Please write out every record exactly, but keep any images out of it.

*** Opening of Input for this task ***

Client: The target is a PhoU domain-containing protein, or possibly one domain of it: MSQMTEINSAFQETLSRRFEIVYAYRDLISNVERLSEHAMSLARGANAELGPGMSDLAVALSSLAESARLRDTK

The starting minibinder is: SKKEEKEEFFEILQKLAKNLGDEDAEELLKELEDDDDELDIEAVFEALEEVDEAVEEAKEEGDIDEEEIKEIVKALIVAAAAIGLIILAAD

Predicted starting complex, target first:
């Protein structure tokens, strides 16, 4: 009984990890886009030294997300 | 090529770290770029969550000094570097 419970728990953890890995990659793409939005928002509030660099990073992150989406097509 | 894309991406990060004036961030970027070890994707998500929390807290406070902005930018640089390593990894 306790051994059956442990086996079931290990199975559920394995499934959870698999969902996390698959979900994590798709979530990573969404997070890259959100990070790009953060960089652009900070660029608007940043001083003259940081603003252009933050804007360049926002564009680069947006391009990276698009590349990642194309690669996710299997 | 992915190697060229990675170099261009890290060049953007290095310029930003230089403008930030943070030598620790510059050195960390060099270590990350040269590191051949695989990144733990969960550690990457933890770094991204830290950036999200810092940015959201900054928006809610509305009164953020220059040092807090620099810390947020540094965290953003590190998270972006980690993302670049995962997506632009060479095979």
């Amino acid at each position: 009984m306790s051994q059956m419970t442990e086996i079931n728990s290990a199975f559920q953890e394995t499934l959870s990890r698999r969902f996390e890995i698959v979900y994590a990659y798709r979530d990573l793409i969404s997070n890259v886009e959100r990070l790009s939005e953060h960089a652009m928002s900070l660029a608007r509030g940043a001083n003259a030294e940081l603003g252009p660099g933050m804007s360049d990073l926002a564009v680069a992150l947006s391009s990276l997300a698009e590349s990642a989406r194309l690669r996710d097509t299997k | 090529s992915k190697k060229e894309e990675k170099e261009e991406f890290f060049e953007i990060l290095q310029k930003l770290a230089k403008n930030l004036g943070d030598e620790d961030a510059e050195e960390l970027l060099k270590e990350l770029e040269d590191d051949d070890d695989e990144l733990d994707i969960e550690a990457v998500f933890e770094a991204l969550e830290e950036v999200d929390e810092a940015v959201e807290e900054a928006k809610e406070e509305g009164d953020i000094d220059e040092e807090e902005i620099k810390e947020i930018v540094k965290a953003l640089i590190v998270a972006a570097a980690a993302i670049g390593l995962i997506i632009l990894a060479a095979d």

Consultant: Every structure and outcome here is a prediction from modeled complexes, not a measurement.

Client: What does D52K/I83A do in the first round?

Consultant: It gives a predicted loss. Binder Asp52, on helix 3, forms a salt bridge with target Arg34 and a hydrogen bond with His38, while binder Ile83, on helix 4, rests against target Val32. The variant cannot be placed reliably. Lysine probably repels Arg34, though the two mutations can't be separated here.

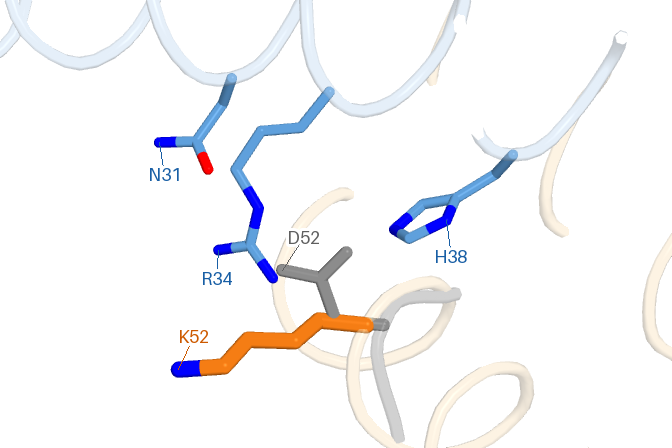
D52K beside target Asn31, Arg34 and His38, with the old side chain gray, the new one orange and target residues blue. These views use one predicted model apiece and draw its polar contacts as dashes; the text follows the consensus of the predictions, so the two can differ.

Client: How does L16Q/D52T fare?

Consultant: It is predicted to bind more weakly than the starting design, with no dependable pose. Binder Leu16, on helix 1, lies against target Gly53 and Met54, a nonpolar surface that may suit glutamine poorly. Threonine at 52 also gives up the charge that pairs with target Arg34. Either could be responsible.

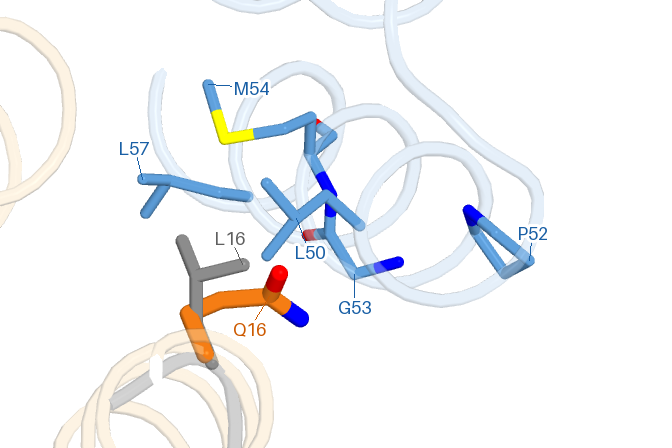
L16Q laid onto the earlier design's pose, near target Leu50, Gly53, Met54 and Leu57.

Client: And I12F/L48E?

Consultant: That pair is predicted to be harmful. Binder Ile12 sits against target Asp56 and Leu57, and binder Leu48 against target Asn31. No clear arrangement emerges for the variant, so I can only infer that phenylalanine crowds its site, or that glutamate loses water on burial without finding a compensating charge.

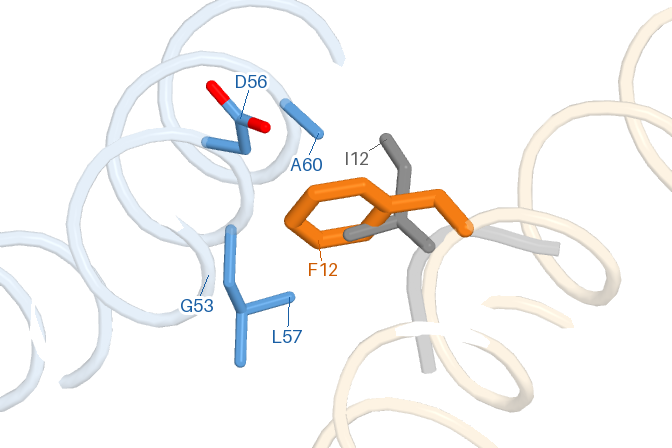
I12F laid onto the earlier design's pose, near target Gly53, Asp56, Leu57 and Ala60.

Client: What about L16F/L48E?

*** Close of Input for this task ***

*Response*.
Client: The target is a PhoU domain-containing protein, or possibly one domain of it: MSQMTEINSAFQETLSRRFEIVYAYRDLISNVERLSEHAMSLARGANAELGPGMSDLAVALSSLAESARLRDTK

The starting minibinder is: SKKEEKEEFFEILQKLAKNLGDEDAEELLKELEDDDDELDIEAVFEALEEVDEAVEEAKEEGDIDEEEIKEIVKALIVAAAAIGLIILAAD

Predicted starting complex, target first:
């Protein structure tokens, strides 16, 4: 009984990890886009030294997300 | 090529770290770029969550000094570097 419970728990953890890995990659793409939005928002509030660099990073992150989406097509 | 894309991406990060004036961030970027070890994707998500929390807290406070902005930018640089390593990894 306790051994059956442990086996079931290990199975559920394995499934959870698999969902996390698959979900994590798709979530990573969404997070890259959100990070790009953060960089652009900070660029608007940043001083003259940081603003252009933050804007360049926002564009680069947006391009990276698009590349990642194309690669996710299997 | 992915190697060229990675170099261009890290060049953007290095310029930003230089403008930030943070030598620790510059050195960390060099270590990350040269590191051949695989990144733990969960550690990457933890770094991204830290950036999200810092940015959201900054928006809610509305009164953020220059040092807090620099810390947020540094965290953003590190998270972006980690993302670049995962997506632009060479095979």
């Amino acid at each position: 009984m306790s051994q059956m419970t442990e086996i079931n728990s290990a199975f559920q953890e394995t499934l959870s990890r698999r969902f996390e890995i698959v979900y994590a990659y798709r979530d990573l793409i969404s997070n890259v886009e959100r990070l790009s939005e953060h960089a652009m928002s900070l660029a608007r509030g940043a001083n003259a030294e940081l603003g252009p660099g933050m804007s360049d990073l926002a564009v680069a992150l947006s391009s990276l997300a698009e590349s990642a989406r194309l690669r996710d097509t299997k | 090529s992915k190697k060229e894309e990675k170099e261009e991406f890290f060049e953007i990060l290095q310029k930003l770290a230089k403008n930030l004036g943070d030598e620790d961030a510059e050195e960390l970027l060099k270590e990350l770029e040269d590191d051949d070890d695989e990144l733990d994707i969960e550690a990457v998500f933890e770094a991204l969550e830290e950036v999200d929390e810092a940015v959201e807290e900054a928006k809610e406070e509305g009164d953020i000094d220059e040092e807090e902005i620099k810390e947020i930018v540094k965290a953003l640089i590190v998270a972006a570097a980690a993302i670049g390593l995962i997506i632009l990894a060479a095979d």

Consultant: Every structure and outcome here is a prediction from modeled complexes, not a measurement.

Client: What does D52K/I83A do in the first round?

Consultant: It gives a predicted loss. Binder Asp52, on helix 3, forms a salt bridge with target Arg34 and a hydrogen bond with His38, while binder Ile83, on helix 4, rests against target Val32. The variant cannot be placed reliably. Lysine probably repels Arg34, though the two mutations can't be separated here.

D52K beside target Asn31, Arg34 and His38, with the old side chain gray, the new one orange and target residues blue. These views use one predicted model apiece and draw its polar contacts as dashes; the text follows the consensus of the predictions, so the two can differ.

Client: How does L16Q/D52T fare?

Consultant: It is predicted to bind more weakly than the starting design, with no dependable pose. Binder Leu16, on helix 1, lies against target Gly53 and Met54, a nonpolar surface that may suit glutamine poorly. Threonine at 52 also gives up the charge that pairs with target Arg34. Either could be responsible.

L16Q laid onto the earlier design's pose, near target Leu50, Gly53, Met54 and Leu57.

Client: And I12F/L48E?

Consultant: That pair is predicted to be harmful. Binder Ile12 sits against target Asp56 and Leu57, and binder Leu48 against target Asn31. No clear arrangement emerges for the variant, so I can only infer that phenylalanine crowds its site, or that glutamate loses water on burial without finding a compensating charge.

I12F laid onto the earlier design's pose, near target Gly53, Asp56, Leu57 and Ala60.

Client: What about L16F/L48E?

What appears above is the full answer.